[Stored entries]

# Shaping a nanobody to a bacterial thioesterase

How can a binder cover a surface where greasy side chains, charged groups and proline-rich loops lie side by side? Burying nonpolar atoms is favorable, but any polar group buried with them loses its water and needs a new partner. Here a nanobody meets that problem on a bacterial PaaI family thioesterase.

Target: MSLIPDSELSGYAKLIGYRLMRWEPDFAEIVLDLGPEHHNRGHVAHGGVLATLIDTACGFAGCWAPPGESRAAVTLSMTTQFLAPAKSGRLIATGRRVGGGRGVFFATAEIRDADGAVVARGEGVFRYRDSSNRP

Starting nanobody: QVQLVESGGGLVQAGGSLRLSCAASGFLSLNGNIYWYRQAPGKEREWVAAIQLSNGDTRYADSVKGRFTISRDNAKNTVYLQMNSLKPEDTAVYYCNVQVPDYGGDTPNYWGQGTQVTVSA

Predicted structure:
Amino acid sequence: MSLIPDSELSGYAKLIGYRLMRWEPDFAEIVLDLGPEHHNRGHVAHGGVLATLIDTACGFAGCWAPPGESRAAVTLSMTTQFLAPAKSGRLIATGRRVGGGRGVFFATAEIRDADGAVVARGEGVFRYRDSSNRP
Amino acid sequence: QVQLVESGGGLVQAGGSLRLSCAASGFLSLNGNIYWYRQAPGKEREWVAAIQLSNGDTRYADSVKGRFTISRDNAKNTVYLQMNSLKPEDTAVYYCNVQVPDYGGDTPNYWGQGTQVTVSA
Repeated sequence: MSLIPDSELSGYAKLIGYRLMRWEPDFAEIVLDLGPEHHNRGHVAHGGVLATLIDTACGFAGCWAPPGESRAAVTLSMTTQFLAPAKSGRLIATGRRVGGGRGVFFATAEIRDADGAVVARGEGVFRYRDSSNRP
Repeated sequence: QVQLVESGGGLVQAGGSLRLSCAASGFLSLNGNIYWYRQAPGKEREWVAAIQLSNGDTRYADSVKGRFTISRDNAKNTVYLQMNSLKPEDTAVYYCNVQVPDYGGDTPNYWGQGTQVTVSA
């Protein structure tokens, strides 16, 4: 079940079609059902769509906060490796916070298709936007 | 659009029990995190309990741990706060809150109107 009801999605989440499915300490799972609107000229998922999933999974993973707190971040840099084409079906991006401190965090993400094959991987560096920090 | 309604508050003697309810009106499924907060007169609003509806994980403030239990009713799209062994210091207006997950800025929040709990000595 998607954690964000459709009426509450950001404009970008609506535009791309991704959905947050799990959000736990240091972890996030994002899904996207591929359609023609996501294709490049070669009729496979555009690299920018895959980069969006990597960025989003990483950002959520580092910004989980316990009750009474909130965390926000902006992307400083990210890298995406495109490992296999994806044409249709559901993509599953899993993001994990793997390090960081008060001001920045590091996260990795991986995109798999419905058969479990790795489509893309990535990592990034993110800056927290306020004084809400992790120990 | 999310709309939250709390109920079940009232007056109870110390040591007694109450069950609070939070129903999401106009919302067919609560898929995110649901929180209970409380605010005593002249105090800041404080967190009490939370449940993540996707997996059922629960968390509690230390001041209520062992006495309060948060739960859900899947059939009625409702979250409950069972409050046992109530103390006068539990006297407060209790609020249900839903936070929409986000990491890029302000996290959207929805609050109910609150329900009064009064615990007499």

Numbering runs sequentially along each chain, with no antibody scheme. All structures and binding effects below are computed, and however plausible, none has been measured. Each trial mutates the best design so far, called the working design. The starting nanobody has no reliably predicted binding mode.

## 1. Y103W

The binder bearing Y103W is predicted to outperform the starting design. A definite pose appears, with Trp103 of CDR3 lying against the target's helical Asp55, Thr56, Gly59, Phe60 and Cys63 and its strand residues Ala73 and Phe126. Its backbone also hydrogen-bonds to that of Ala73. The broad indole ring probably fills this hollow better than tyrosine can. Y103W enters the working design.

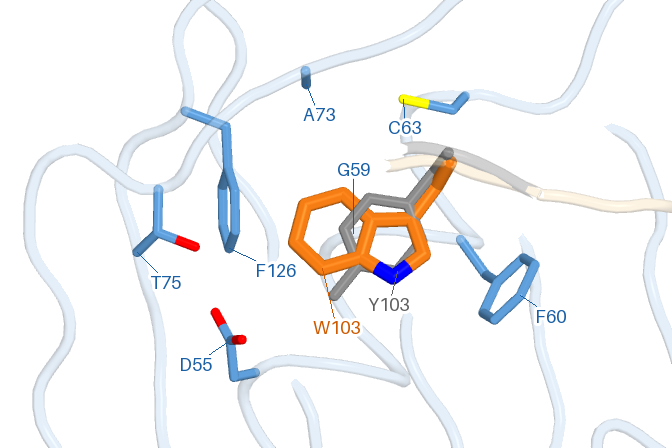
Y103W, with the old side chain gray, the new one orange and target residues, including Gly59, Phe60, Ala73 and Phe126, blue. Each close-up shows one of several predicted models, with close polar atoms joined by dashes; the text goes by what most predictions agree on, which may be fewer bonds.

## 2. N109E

Work instruction: Above are the records; repeat exactly the lines from the one holding "Numbering runs sequentially" down to the one holding "## 1. Y103W", end lines included.

Result:
Numbering runs sequentially along each chain, with no antibody scheme. All structures and binding effects below are computed, and however plausible, none has been measured. Each trial mutates the best design so far, called the working design. The starting nanobody has no reliably predicted binding mode.

## 1. Y103W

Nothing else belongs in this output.